--- Task prompt ---
Going line by line through the records below, count those with the word "same" and give only the count.

[Stored data]
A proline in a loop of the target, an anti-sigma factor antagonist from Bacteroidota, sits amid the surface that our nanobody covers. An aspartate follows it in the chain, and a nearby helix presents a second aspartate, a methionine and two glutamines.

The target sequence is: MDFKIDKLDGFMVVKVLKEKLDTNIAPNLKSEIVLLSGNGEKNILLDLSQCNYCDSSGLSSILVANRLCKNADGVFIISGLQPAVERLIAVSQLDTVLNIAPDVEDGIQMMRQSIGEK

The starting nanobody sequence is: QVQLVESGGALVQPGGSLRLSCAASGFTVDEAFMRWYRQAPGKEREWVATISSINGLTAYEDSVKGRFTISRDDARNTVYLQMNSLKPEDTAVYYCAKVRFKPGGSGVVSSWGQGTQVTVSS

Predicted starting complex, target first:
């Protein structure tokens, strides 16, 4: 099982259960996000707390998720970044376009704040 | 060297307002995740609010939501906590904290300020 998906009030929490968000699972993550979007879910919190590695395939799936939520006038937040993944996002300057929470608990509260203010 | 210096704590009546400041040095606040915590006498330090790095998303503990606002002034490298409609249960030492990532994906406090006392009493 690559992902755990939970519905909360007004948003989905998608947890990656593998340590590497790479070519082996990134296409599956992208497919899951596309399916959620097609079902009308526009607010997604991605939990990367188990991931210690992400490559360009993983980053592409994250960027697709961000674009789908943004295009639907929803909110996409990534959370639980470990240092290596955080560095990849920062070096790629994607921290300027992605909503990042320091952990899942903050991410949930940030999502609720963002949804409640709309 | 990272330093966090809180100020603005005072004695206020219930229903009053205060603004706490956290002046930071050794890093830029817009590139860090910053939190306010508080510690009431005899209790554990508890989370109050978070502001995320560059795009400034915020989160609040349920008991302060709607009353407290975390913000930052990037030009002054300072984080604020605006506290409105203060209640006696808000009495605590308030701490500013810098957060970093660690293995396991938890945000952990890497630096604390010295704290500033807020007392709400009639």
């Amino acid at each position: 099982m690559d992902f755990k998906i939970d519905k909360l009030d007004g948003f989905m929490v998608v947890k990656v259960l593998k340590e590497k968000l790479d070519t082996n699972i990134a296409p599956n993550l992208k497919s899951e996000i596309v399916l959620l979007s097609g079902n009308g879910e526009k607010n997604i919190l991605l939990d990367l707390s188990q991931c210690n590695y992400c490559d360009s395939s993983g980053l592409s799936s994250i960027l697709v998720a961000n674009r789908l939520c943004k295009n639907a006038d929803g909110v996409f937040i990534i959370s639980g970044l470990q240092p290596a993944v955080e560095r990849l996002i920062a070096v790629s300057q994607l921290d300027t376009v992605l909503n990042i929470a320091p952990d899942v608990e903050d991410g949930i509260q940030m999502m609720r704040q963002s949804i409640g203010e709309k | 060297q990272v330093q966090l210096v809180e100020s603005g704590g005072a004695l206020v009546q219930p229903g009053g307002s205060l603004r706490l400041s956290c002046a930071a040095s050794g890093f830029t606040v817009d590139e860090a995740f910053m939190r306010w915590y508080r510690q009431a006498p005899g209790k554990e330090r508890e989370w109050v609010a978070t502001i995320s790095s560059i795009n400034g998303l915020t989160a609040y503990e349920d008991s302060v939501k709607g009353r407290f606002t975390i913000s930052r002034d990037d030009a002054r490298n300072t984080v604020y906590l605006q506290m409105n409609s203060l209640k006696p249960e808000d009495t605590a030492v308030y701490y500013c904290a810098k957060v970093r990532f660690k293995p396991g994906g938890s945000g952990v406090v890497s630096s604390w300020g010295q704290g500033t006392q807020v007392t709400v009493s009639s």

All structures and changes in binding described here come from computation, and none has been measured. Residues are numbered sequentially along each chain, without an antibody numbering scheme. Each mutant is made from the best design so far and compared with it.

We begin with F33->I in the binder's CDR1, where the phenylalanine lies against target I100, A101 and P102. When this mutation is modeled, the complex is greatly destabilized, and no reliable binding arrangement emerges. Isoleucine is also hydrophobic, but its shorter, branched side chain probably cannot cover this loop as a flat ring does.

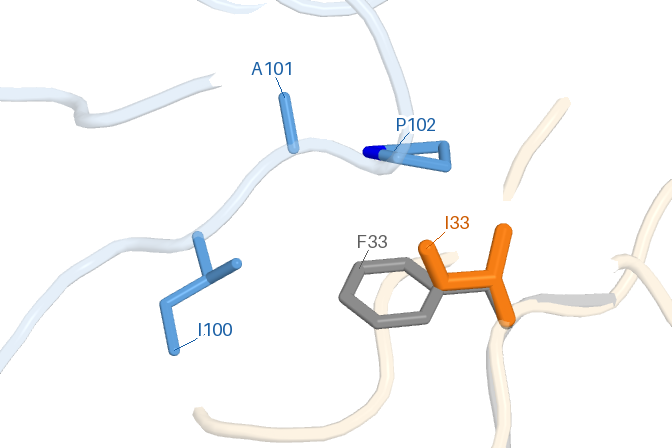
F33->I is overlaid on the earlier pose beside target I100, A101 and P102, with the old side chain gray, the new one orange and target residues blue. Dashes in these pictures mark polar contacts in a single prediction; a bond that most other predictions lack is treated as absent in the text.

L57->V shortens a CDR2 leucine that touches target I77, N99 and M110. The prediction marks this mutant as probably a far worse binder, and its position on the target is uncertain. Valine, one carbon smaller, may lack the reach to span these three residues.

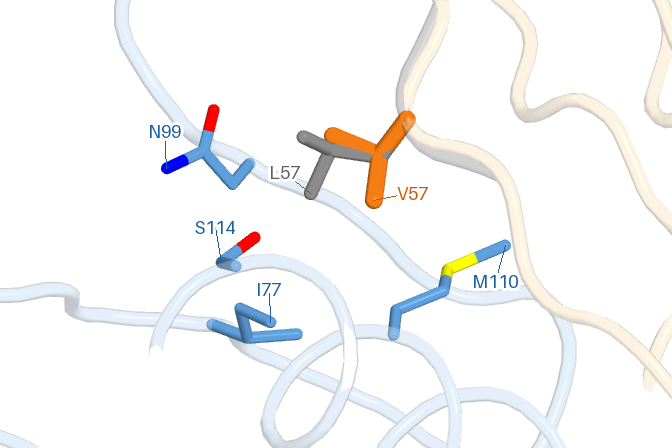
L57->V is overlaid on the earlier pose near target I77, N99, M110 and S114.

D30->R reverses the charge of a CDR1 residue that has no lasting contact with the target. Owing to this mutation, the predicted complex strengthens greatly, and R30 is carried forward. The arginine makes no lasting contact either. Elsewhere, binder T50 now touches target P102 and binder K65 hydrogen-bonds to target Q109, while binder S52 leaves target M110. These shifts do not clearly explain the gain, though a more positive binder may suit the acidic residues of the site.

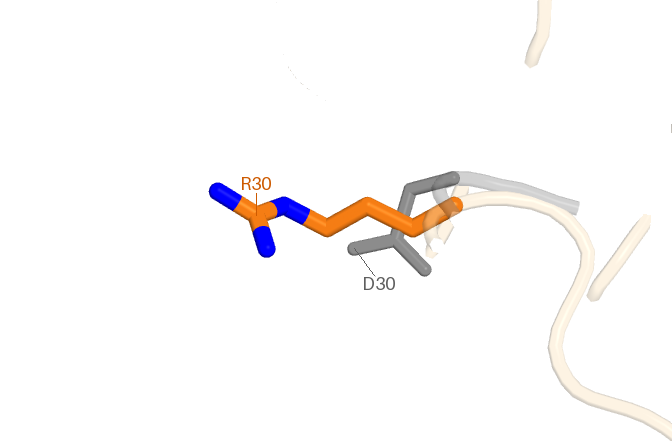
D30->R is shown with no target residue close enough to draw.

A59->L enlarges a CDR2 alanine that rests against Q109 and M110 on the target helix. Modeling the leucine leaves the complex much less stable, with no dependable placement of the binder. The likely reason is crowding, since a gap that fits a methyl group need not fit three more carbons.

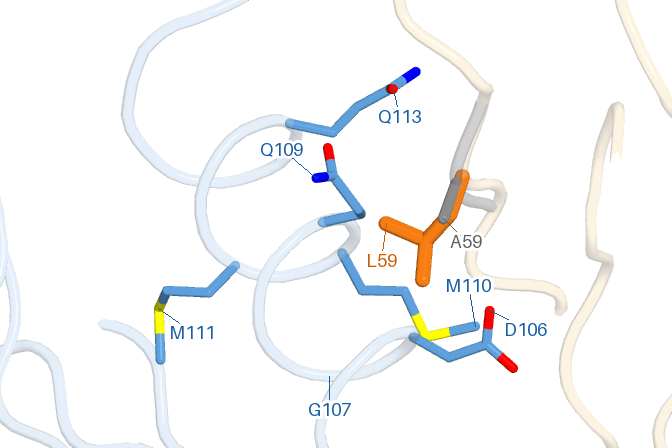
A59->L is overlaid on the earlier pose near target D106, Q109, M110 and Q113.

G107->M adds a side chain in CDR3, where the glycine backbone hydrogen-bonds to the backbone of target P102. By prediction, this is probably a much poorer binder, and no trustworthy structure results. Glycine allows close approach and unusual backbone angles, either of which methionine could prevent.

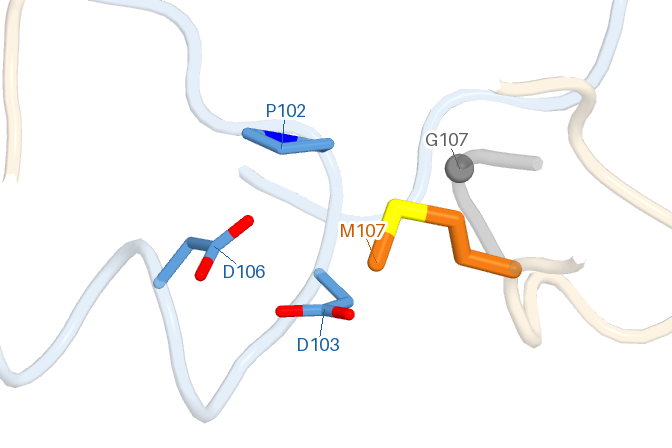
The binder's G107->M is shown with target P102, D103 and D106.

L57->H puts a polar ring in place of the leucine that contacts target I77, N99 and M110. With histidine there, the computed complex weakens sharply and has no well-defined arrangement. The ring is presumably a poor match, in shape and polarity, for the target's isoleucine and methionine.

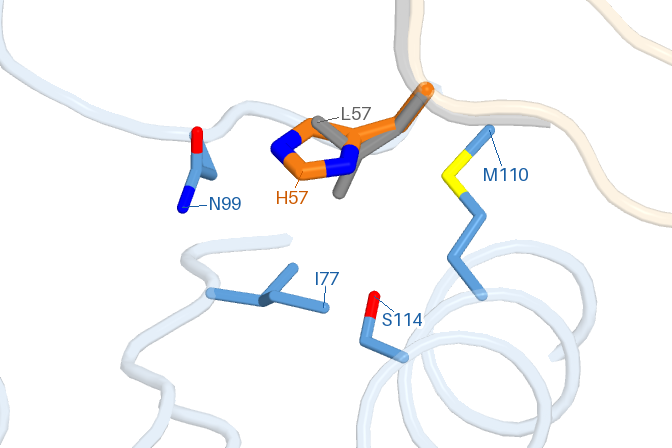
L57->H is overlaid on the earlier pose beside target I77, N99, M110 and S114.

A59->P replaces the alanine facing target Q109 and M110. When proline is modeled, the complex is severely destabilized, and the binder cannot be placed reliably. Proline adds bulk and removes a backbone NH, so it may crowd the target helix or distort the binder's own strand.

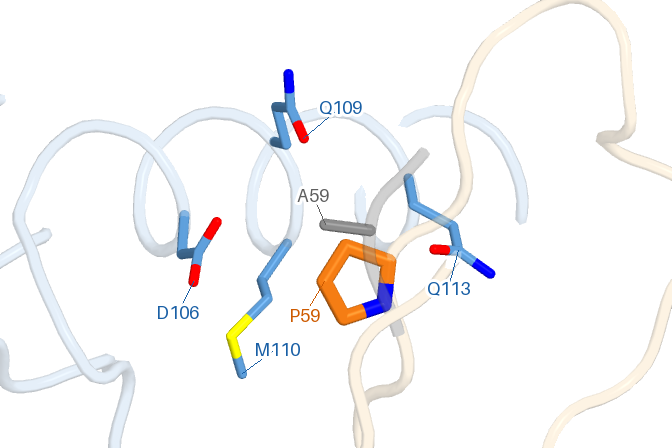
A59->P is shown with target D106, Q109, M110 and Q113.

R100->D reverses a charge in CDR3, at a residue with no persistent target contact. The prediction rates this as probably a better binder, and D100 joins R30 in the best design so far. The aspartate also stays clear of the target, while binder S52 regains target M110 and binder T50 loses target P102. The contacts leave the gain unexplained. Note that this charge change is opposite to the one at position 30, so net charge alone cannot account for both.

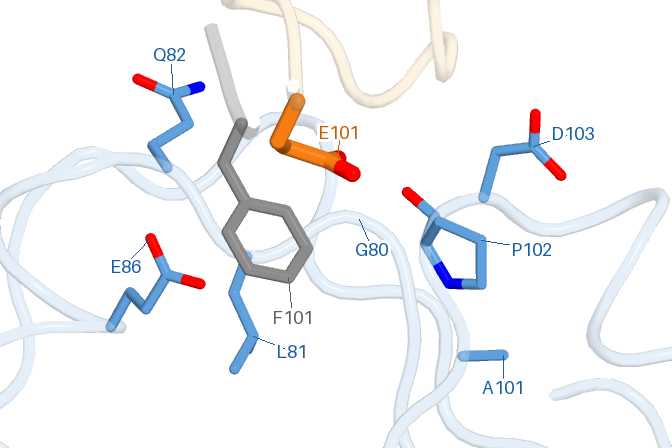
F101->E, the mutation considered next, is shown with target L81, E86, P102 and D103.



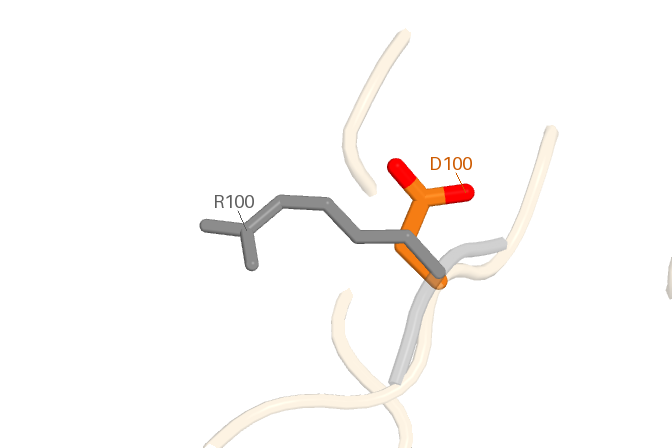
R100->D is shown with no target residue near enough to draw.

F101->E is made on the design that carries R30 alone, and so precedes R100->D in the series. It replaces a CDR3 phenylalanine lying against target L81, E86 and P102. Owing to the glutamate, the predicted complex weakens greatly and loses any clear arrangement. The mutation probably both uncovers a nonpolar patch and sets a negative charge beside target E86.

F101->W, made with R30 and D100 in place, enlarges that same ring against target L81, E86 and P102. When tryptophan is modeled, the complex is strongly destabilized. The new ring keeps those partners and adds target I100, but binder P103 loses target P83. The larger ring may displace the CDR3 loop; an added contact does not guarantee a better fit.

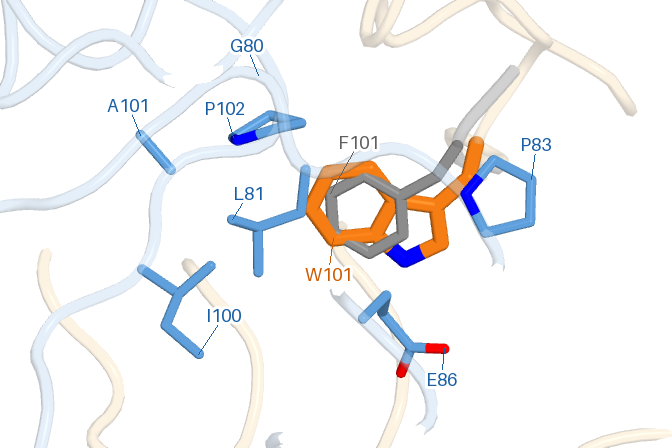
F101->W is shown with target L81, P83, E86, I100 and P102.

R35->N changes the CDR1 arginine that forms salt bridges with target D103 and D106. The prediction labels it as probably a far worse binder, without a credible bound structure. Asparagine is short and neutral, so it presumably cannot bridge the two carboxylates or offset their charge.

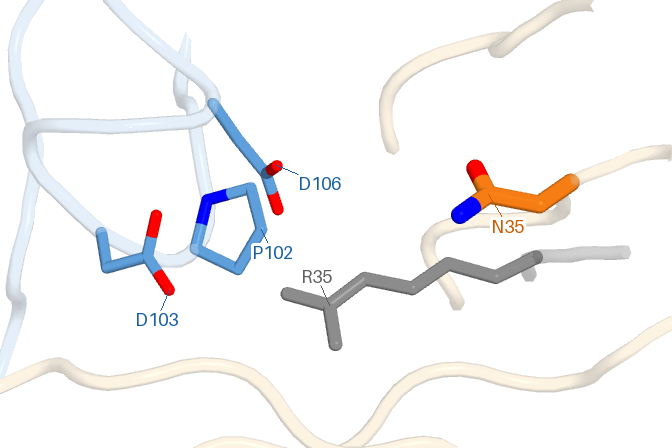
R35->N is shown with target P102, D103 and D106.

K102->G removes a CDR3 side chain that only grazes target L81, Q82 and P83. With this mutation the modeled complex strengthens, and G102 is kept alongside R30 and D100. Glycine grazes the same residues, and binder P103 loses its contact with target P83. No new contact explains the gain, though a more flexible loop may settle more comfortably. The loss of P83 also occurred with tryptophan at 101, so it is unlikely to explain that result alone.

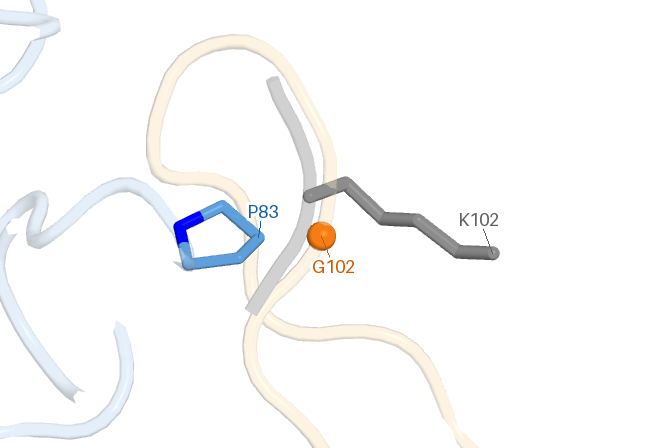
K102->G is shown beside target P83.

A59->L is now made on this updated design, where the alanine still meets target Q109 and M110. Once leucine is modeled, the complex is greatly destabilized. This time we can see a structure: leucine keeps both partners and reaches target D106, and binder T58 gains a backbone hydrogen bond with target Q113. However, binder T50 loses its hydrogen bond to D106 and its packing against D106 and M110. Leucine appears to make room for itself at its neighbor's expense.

--- Response ---
2